He called in specialists; talked of a change of air; even brought himself, when he was far enough away from Roma, to the length of suggesting an operation. The doctors shook their heads. At last he bowed his own head. His bride-wife must leave him. He must live on without her.
Meantime Roma was cheerful, and at moments even gay. Her gaiety was heart-breaking. Blinding bouts of headache were her besetting trouble, but only by the moist red eyes did any one know anything about that. When people asked her how she felt, she told them whatever she thought they wished to hear. It brought a look of relief to their faces, and that made her very happy.
With Rossi, during these ten days, she had carried on the fiction that she was getting better. This was to break the news to him, and he on his part, to break the news to her, had pretended to believe the story. They made Elena help the little artifice, and even engaged the doctors in their mutual deception.
"And how is my darling to-day?"
"Splendid!

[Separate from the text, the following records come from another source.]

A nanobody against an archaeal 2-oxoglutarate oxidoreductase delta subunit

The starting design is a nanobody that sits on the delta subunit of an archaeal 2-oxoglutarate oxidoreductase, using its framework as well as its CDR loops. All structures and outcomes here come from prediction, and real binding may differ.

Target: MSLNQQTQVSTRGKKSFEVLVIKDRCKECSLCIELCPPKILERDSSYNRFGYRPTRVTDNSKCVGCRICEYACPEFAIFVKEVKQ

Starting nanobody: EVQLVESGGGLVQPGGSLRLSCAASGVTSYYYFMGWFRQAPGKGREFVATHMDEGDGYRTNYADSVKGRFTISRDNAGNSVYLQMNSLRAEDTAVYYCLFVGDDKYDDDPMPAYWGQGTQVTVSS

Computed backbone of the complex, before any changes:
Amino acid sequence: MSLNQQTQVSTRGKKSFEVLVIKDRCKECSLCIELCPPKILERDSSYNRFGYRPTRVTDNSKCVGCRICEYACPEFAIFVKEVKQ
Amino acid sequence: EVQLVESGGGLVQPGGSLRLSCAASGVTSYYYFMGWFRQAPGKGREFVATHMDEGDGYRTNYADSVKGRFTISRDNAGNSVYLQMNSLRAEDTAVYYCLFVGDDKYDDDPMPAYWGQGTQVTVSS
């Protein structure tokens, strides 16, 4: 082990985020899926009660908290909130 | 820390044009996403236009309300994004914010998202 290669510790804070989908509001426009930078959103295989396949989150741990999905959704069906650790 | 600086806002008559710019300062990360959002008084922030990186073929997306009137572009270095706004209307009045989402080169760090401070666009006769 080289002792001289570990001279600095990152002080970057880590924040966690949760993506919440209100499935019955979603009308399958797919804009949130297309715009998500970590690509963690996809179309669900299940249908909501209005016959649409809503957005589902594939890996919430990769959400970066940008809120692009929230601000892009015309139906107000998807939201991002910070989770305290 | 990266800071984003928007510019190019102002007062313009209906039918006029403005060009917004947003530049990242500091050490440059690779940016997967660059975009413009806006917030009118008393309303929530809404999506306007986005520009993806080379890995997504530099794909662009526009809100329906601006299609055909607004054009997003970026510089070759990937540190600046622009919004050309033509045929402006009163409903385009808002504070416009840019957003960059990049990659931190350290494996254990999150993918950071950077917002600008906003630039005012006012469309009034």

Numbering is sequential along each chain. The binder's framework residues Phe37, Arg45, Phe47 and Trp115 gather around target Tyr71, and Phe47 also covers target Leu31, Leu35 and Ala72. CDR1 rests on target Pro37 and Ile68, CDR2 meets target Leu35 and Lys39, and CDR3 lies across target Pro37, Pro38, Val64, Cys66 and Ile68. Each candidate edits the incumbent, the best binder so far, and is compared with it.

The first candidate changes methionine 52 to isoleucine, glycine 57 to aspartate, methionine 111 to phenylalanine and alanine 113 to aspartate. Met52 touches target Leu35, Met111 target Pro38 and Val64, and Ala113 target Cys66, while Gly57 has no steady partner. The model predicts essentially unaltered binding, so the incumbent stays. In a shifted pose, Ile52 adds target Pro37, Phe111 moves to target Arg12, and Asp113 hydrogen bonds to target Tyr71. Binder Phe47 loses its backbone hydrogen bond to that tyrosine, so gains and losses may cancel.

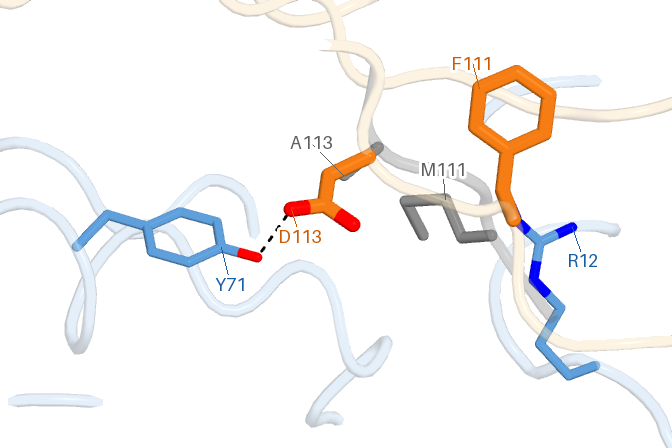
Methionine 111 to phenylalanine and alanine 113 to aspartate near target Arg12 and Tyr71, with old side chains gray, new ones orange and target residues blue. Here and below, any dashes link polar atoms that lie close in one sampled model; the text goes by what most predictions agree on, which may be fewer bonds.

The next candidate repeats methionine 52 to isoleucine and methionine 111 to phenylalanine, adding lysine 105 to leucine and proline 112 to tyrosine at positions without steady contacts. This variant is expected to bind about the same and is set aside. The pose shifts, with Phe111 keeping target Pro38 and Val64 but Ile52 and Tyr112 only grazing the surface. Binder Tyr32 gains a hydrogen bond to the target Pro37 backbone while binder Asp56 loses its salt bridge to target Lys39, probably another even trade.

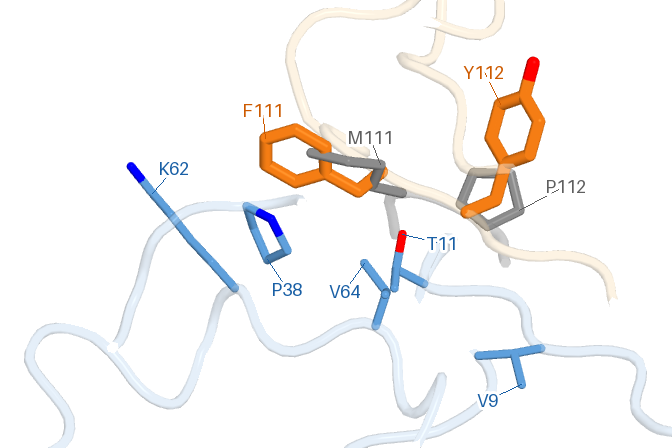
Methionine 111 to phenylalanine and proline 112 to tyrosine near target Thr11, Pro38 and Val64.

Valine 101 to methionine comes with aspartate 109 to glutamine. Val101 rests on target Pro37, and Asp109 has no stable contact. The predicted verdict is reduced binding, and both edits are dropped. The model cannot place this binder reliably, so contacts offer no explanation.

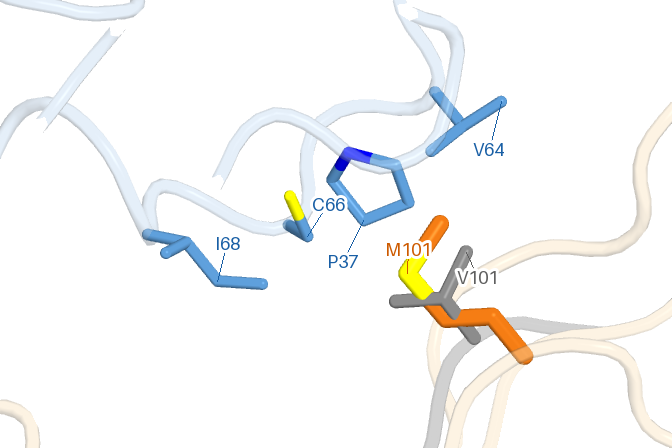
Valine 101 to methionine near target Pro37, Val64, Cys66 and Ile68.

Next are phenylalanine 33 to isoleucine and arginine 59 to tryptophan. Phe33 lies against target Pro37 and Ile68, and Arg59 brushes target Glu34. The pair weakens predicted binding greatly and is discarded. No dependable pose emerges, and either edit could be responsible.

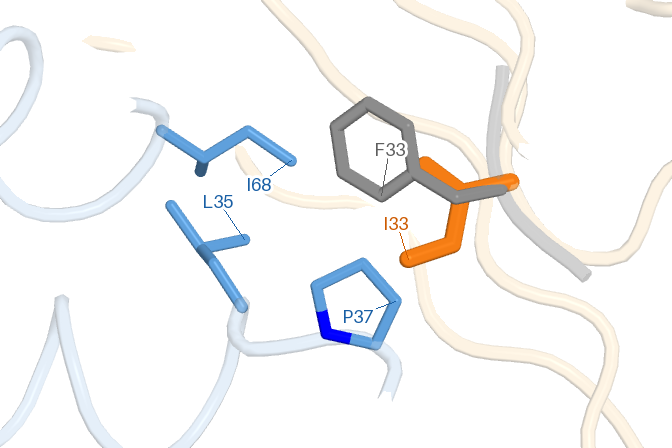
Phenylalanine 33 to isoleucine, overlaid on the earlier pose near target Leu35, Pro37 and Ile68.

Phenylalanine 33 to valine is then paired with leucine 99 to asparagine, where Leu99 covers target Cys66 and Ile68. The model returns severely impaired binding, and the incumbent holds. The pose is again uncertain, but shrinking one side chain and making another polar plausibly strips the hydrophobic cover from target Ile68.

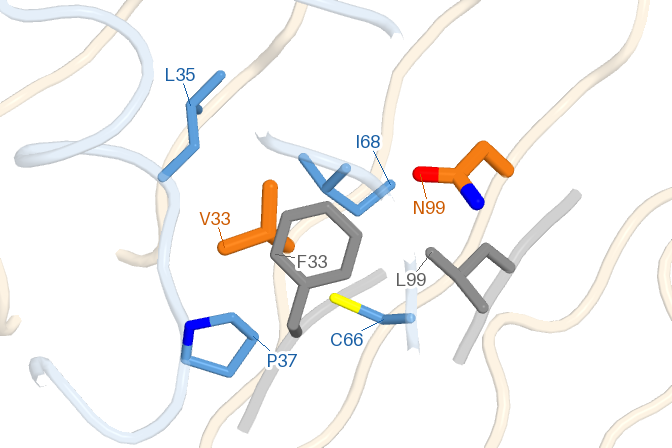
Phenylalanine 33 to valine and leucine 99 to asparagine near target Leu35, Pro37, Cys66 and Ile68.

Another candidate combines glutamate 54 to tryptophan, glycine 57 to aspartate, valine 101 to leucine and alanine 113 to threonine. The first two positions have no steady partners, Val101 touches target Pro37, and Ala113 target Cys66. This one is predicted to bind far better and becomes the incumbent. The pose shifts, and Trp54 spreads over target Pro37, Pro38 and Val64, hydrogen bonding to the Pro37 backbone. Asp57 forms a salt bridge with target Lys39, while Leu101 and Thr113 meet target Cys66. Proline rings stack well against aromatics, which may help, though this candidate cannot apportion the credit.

There's really nothing to do with me. It's true I have suffered. That's why I look so pale. But I'm better now. Elena will tell you how well I slept last night. Didn't I sleep well, Elena? Elena.... Poor Elena is going a little deaf and doesn't always speak when she is spoken to. But I'm all right, David. In fact, I'll feel no pain at all before long, and then I shall be well."
"Yes, dear, you'll feel no pain at all before long, and then you'll be well."
It was pitiful. All their words seemed to be laden with double meanings. They could find none that were not.
But the time had come when Roma resolved she must speak plainly. Rossi had lifted her into the loggia. He did so every day, carrying her, not on his arm as a woman carries a child, but against his breast, as a man carries his wife when he loves her. She always put her arms around his neck, pretending it was necessary for her safety, and when he had laid her gently in the bed-chair she pulled down his head and kissed him. The two little journeys were the delight of the day to Roma, but to Rossi they were a deepening trouble.
It was the sweetest day of the sweet Roman spring, and Roma wore a light tea-gown with a coil of white silk about her head such as is seen in the portraits of Beatrice Cenci. The golden complexion was quite gone, there was a hard line along the cheek, a deep shadow under the chin, the nostrils were pinched and the mouth was drawn. But the large eyes, though heavy with pain, were full of joy. They did not weep any more, for all their tears were shed, and the light of another world was reflected in their depths.
Rossi sat by her side, and she took one of his hands and held it on her lap between both her own. Sometimes she looked at him and then she smiled. She, who had lost him for a little while, had got him back at last. It was only just in time. A little break, and they would continue this—there. Ah, she was very happy!